* EXERCISE OBJECTIVE *
The number of lines holding "arginines" is all you should give; count them in the records below.

* Stored data entries *
--- START ---

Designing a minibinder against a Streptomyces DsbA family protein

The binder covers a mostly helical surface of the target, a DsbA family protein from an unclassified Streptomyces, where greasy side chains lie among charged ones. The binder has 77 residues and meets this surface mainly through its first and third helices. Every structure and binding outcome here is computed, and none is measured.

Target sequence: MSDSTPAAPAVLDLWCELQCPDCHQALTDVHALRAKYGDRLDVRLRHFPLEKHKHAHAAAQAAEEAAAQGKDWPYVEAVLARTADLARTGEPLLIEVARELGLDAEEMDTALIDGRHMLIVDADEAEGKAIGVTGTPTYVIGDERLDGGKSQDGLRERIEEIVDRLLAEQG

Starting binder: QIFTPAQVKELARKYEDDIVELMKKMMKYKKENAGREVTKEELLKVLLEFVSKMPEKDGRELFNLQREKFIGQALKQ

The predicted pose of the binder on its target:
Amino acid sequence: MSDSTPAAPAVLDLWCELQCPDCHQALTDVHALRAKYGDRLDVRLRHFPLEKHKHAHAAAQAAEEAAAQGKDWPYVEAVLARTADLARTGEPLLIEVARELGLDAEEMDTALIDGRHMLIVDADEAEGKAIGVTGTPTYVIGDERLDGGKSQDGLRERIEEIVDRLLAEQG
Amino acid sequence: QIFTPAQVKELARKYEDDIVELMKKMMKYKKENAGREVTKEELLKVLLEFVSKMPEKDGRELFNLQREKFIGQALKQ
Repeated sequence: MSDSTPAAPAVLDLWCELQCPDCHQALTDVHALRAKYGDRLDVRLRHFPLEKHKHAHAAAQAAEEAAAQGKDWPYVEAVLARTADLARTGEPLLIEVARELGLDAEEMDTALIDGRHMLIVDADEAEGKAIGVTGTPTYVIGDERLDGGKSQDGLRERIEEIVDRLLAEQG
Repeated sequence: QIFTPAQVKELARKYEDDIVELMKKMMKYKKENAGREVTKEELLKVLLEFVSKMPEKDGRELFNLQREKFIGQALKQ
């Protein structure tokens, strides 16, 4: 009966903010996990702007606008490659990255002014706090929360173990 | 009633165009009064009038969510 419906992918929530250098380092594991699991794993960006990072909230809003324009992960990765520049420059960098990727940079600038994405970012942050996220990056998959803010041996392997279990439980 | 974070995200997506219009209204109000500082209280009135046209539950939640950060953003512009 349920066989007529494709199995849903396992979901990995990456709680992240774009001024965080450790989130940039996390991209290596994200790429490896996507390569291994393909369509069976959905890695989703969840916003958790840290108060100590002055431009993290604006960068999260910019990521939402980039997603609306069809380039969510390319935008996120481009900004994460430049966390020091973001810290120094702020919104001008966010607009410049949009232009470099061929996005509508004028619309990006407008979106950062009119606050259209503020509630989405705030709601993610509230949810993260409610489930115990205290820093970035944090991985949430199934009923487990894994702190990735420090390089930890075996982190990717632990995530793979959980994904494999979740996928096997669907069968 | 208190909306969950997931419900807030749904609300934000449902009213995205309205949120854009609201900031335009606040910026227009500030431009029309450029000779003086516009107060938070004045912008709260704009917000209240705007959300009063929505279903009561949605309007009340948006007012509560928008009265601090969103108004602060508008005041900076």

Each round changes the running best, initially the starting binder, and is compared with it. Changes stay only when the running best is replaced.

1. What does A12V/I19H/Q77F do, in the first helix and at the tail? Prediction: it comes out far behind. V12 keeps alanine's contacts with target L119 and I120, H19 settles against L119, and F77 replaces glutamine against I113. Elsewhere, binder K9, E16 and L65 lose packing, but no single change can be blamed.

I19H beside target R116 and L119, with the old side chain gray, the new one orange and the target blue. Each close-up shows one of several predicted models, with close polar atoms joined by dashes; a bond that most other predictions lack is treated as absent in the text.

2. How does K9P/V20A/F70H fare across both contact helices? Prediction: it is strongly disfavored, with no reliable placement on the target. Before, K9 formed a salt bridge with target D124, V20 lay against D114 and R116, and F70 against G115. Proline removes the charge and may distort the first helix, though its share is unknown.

--- END ---
--- START ---

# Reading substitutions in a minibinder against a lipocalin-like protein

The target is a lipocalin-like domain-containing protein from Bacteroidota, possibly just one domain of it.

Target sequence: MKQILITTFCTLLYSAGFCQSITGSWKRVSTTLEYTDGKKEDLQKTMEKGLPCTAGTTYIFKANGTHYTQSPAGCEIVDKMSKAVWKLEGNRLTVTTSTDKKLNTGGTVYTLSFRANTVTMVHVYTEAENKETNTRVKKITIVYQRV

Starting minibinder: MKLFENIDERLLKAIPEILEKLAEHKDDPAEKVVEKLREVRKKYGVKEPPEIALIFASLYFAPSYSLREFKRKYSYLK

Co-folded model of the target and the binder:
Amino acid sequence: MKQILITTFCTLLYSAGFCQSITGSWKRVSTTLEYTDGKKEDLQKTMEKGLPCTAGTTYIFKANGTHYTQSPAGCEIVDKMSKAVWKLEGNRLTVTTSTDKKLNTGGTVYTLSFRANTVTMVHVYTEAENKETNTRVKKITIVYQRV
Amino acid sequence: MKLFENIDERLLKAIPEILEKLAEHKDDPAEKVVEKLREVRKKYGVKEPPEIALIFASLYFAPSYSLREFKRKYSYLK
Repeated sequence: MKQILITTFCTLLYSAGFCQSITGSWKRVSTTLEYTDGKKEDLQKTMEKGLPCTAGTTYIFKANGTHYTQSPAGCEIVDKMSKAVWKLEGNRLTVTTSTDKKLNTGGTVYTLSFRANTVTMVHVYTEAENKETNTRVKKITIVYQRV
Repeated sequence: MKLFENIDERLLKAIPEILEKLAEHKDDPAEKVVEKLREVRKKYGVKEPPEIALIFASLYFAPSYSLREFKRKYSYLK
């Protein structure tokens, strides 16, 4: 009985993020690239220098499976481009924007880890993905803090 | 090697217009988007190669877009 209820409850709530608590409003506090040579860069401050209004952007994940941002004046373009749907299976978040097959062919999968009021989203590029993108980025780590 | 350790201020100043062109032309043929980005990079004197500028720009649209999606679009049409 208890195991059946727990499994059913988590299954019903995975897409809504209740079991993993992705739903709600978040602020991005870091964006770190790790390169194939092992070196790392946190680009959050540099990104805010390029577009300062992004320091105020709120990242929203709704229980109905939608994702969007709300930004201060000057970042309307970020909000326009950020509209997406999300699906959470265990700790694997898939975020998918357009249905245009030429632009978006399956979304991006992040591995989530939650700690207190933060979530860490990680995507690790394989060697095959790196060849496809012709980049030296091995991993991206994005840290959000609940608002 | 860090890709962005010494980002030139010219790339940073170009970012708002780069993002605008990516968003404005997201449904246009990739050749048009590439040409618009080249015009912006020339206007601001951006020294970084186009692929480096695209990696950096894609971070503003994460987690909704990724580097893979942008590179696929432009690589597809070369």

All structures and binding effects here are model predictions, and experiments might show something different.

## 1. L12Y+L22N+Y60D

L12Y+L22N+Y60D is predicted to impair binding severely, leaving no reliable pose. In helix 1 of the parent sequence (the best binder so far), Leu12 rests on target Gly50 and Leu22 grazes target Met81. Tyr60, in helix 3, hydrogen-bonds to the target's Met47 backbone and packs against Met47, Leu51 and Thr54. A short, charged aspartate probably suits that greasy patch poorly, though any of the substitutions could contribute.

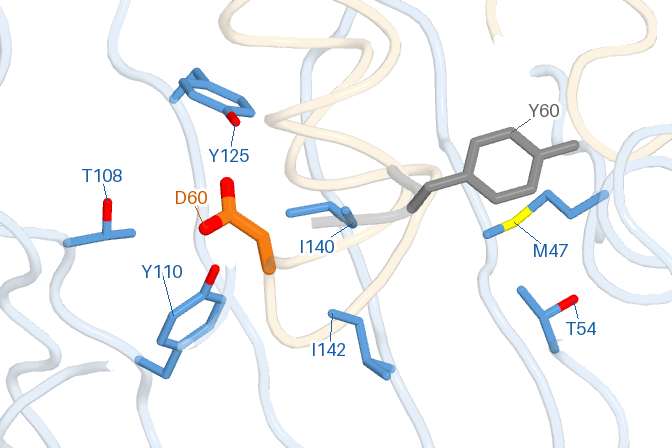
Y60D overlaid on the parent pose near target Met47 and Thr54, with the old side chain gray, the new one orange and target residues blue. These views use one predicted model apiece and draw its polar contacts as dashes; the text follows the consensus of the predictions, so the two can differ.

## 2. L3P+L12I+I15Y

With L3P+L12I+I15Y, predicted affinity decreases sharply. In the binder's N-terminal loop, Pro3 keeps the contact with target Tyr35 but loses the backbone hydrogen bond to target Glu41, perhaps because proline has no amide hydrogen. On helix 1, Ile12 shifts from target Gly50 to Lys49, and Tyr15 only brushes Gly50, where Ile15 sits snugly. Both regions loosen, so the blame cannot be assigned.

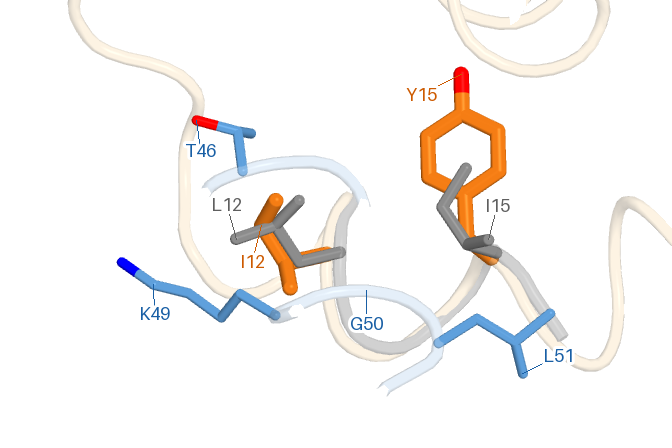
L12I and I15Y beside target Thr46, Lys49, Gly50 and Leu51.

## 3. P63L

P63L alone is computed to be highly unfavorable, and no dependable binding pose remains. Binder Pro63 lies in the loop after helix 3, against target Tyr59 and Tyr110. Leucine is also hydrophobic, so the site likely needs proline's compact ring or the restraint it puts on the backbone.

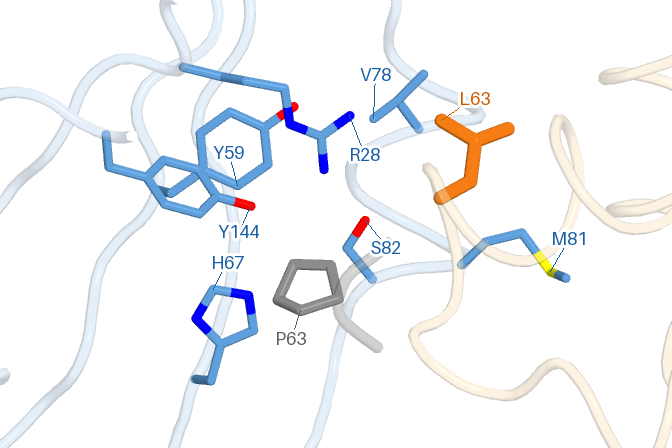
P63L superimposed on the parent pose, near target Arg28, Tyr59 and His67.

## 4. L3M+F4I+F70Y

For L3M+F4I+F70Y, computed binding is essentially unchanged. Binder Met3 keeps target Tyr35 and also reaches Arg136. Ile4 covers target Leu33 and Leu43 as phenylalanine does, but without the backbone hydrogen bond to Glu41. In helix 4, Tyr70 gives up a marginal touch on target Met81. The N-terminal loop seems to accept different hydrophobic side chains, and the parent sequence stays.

--- END ---
--- START ---

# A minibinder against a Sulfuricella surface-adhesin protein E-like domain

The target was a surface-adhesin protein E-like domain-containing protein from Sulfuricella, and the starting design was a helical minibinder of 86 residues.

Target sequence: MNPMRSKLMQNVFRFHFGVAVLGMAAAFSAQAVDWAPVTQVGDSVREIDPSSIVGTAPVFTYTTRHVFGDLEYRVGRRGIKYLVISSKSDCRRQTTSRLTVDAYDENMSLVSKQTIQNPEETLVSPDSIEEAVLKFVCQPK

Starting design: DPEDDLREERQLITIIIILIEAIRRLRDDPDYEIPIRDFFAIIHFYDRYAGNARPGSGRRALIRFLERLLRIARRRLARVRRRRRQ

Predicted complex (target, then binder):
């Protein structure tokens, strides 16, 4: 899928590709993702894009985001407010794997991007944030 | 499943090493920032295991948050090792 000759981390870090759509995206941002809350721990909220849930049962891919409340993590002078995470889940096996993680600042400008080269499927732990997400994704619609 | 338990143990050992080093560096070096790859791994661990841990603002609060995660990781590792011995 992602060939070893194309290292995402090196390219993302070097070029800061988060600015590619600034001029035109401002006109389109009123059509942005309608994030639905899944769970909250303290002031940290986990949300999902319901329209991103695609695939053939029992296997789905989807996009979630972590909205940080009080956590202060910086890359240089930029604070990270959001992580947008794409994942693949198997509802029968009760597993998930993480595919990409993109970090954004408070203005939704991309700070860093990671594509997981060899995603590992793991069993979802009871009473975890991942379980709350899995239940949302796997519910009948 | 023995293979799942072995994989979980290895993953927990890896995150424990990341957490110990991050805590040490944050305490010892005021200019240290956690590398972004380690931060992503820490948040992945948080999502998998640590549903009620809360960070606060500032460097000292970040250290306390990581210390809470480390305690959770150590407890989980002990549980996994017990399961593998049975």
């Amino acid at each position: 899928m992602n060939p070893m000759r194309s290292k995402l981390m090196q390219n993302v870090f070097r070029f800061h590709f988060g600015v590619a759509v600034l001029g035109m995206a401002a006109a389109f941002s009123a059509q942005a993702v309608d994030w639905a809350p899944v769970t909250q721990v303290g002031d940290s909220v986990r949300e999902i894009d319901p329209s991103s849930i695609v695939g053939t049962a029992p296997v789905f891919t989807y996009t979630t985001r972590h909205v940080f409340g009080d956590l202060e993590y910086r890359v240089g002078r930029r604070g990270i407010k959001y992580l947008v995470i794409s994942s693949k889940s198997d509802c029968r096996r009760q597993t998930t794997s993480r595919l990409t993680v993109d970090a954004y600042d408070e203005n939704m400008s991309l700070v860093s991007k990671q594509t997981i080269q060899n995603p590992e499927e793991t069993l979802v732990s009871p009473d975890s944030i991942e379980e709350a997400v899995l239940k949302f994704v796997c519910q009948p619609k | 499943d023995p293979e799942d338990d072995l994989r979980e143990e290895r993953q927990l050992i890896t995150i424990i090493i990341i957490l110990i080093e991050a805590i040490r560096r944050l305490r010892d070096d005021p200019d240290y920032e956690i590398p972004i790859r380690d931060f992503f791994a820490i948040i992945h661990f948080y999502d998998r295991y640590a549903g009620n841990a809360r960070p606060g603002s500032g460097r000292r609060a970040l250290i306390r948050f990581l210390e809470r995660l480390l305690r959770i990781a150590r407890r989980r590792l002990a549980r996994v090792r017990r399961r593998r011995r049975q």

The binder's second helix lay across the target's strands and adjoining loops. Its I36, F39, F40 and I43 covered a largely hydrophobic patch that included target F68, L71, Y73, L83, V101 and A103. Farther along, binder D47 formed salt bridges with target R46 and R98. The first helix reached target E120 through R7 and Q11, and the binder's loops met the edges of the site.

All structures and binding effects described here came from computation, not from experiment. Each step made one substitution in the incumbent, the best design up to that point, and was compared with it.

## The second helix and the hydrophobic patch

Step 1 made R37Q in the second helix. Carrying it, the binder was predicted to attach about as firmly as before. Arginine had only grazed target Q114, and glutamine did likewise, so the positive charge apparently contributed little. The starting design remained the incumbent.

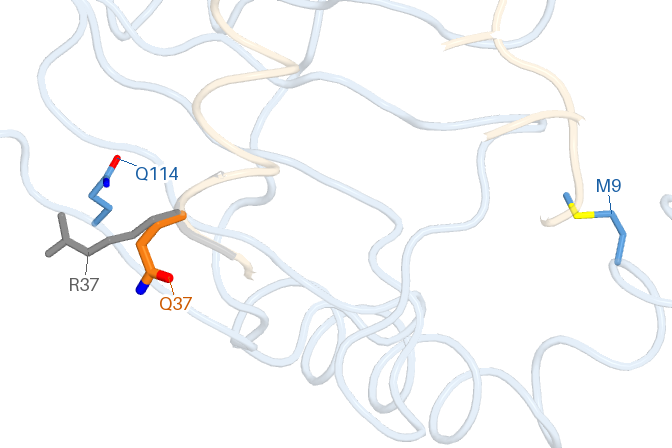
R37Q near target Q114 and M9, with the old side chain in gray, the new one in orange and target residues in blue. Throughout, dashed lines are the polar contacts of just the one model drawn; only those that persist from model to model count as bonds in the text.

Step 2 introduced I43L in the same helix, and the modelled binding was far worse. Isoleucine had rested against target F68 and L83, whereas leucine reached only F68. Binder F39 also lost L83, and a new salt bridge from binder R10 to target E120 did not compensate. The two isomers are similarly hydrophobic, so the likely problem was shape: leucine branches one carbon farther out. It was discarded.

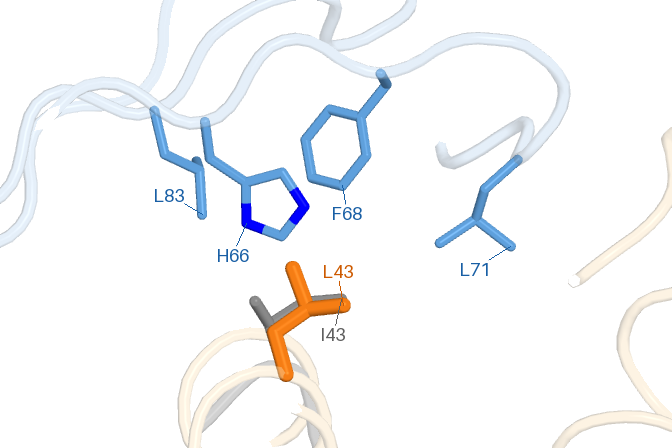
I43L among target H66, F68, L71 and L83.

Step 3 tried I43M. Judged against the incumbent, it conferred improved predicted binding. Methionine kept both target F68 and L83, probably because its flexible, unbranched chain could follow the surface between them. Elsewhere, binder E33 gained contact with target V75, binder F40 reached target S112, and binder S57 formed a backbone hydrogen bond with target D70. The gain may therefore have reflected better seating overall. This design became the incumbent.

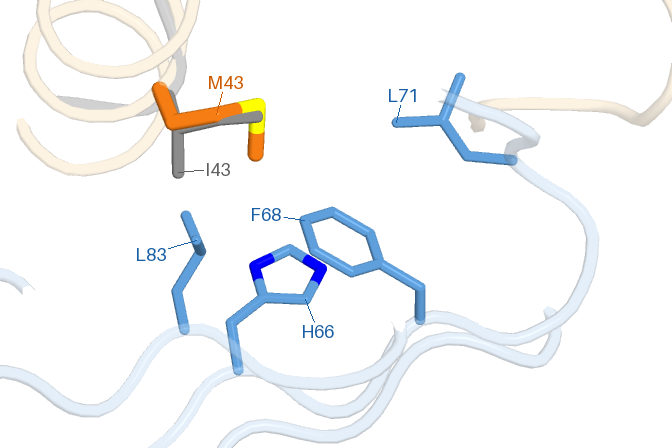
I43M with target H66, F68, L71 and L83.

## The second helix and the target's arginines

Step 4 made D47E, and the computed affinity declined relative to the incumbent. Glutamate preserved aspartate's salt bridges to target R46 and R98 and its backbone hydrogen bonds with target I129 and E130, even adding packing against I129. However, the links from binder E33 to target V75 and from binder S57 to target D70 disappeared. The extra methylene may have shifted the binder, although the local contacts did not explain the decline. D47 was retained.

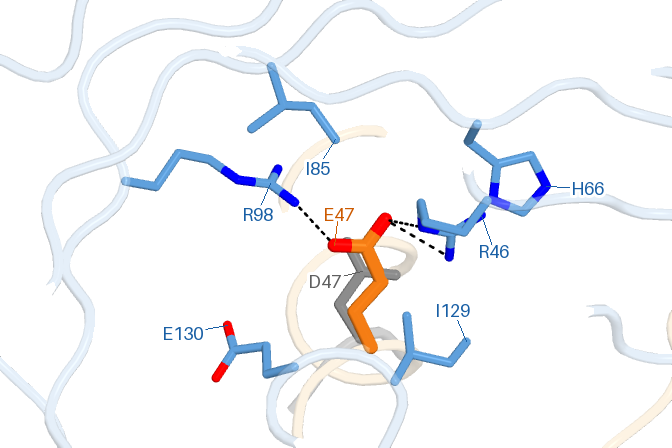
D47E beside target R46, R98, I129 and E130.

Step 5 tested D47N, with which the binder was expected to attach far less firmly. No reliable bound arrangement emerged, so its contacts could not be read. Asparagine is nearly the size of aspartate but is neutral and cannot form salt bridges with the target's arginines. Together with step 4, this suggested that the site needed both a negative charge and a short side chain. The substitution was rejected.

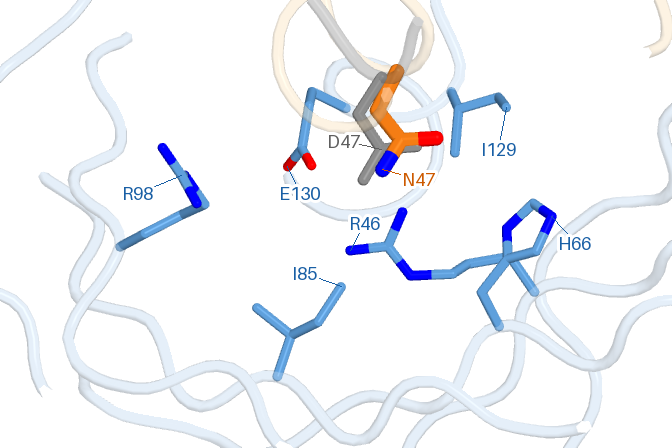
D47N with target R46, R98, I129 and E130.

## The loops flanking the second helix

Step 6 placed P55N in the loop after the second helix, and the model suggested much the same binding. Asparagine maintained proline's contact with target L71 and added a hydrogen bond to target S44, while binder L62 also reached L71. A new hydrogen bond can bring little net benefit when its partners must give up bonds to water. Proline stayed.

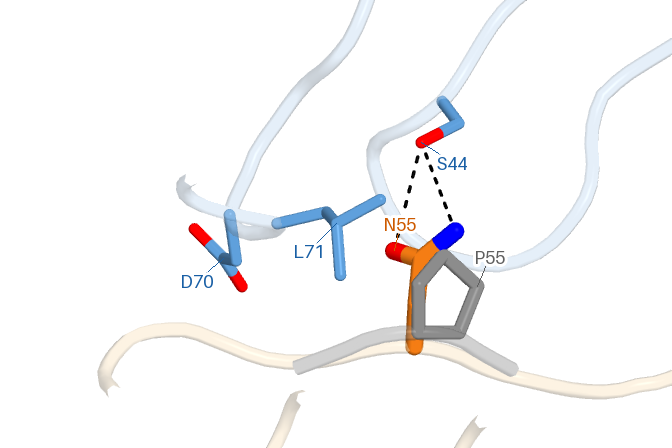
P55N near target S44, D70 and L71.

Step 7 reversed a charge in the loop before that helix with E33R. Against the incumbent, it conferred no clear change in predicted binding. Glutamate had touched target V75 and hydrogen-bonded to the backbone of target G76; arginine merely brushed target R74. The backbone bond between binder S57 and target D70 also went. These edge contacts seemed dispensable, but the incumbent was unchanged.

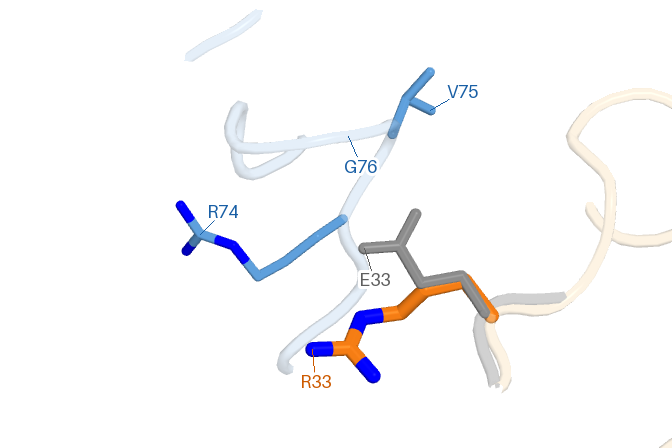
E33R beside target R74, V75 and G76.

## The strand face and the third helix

--- END ---

* TASK RESULT *
2